Лукка снова посмотрел на нее:
— Сколько ты заплатила за нее?
— Э-э-э… — Лотти прикусила нижнюю губу. — Я могу доплатить, если тебе покажется, что цена слишком высока.
Он слабо улыбнулся.
— Уверен, я могу потянуть это. Я же плейбой, разбазаривающий семейное состояние, помнишь?
Лотти робко посмотрела на него:
— По поводу вчерашнего…
— Я заслужил это. — Лукка перевел взгляд на ее рот и снова нахмурился. — Как твоя губа?
Она дотронулась до маленькой ранки кончиком языка.
— В порядке. Мне нужно чаще использовать бальзам для губ. Мадлен вечно придирается ко мне, чтобы я лучше заботилась о себе.
Их взгляды встретились.
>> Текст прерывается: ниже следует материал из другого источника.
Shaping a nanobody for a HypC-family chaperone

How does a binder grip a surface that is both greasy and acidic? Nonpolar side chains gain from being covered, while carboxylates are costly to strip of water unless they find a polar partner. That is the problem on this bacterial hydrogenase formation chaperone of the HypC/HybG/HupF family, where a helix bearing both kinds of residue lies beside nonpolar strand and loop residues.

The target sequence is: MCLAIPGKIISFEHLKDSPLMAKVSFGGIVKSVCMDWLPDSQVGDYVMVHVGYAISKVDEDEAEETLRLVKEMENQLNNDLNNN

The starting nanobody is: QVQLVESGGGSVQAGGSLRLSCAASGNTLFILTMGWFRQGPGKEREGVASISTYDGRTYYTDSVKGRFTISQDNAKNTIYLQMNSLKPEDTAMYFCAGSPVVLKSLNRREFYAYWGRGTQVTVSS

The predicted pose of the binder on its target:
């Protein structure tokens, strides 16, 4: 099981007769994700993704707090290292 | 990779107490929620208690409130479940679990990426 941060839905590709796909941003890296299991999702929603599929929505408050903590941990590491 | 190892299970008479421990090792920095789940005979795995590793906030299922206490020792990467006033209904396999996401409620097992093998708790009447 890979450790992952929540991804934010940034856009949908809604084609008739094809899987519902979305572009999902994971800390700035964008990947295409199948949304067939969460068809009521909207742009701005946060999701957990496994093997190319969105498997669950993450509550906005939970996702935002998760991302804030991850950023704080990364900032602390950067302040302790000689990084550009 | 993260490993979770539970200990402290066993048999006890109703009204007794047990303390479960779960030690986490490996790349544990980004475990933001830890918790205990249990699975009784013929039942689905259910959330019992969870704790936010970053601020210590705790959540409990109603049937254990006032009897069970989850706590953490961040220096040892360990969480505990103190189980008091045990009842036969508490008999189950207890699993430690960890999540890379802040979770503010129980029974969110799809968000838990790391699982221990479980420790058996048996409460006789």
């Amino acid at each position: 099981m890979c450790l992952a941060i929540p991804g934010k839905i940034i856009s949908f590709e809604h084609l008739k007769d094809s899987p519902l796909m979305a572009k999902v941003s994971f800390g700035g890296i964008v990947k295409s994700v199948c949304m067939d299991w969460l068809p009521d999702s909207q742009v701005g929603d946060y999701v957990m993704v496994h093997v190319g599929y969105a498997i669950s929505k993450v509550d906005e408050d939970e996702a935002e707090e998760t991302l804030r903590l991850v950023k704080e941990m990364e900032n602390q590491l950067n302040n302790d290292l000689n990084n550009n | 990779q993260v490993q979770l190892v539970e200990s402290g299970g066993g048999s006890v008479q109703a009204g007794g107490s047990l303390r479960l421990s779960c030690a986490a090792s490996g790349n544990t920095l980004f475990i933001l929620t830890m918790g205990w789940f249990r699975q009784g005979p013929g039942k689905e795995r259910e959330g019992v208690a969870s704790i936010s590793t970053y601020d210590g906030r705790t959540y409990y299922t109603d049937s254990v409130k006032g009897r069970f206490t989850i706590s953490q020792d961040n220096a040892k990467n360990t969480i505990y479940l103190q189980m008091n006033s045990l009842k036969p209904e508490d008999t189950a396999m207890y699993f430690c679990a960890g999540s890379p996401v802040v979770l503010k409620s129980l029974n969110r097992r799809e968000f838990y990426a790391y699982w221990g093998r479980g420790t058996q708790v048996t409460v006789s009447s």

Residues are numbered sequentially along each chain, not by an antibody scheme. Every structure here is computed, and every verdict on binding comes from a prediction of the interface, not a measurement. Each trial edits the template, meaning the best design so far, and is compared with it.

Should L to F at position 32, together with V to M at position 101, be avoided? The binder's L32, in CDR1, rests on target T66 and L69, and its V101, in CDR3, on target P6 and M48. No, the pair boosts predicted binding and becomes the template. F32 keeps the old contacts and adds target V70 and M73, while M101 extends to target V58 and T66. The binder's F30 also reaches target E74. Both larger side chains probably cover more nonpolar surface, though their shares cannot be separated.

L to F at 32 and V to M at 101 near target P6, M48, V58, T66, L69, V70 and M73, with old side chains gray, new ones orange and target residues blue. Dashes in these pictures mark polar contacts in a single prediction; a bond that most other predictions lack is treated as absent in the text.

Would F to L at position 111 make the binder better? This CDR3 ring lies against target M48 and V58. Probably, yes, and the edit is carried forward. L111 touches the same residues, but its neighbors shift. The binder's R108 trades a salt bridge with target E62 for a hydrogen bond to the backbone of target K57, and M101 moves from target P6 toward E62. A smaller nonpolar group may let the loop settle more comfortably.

Казалось, Лукка пытается разгадать скрытую в ней загадку.
— Мне нравится твой наряд.
— Спасибо.
— Почему ты всегда носишь неприметную одежду?
Лотти опустила глаза.
— Это привычка. Способ показать, что мне безразлично мнение окружающих.
— Прессе?
— Да. Обществу. — Она снова встретилась с ним взглядом. — Я никогда не была принцессой с картинки, как Мадлен. Не думаю, что у нее вообще есть хоть одна плохая фотография. Каждый раз, когда рядом камера, я замираю, мне неловко. Я не могу вести себя естественно, когда знаю, что кто-то на меня смотрит. А публика обожает все эти внезапные снимки без макияжа, или когда ты вспотевшая после тренажерного зала… или выходишь из вертолета…
— И ты прячешься, вместо того чтобы попытаться выйти наружу и получить порцию критики.
В его глазах появилось что-то, чего она раньше не видела. Доброта. Понимание. Лотти медленно выдохнула, чувствуя странное облегчение.
— Тот молодой человек, о котором я тебе говорила… Все началось с него.
Лукка нахмурился, его глаза потемнели.
— Он критиковал тебя?
— Не столько это, сколько… — Она впилась ногтем указательного пальца в большой. — Он сделал наши фотографии. Нас, когда мы… понимаешь…
— И ты не знала об этом?
Лотти снова посмотрела на него:
— Нет, пока не увидела их у него в телефоне. Это было ужасно, я словно попала в кошмар, не могла поверить, что это происходит со мной. Он отправил снимки друзьям. К счастью, отец смог предотвратить массовое тиражирование фотографий, иначе можешь представить, какой бы это вызвало скандал.
Лукка нахмурился, и сразу словно постарел на десять лет.
— И с тех пор ты от всего отказалась?
Лотти поднялась и расправила юбку. Она никогда и ни с кем не говорила об этом. Почему она поделилась этим именно с Луккой Чатсфилдом? Неделей раньше снимки его спальни разошлись по всему Лондону. У него наверняка целый архив подобных фото.
— Тебе нужно отдохнуть. Я отменила наш полет. Думаю, стоит подождать и посмотреть, как ты будешь чувствовать себя утром. Ты уверен, что не хочешь вызвать врача?
— Нет, это просто вирус. Надеюсь, ты его не поймала. — Лукка с утомленным вздохом лег на спину. — Злейшему врагу не пожелал бы его.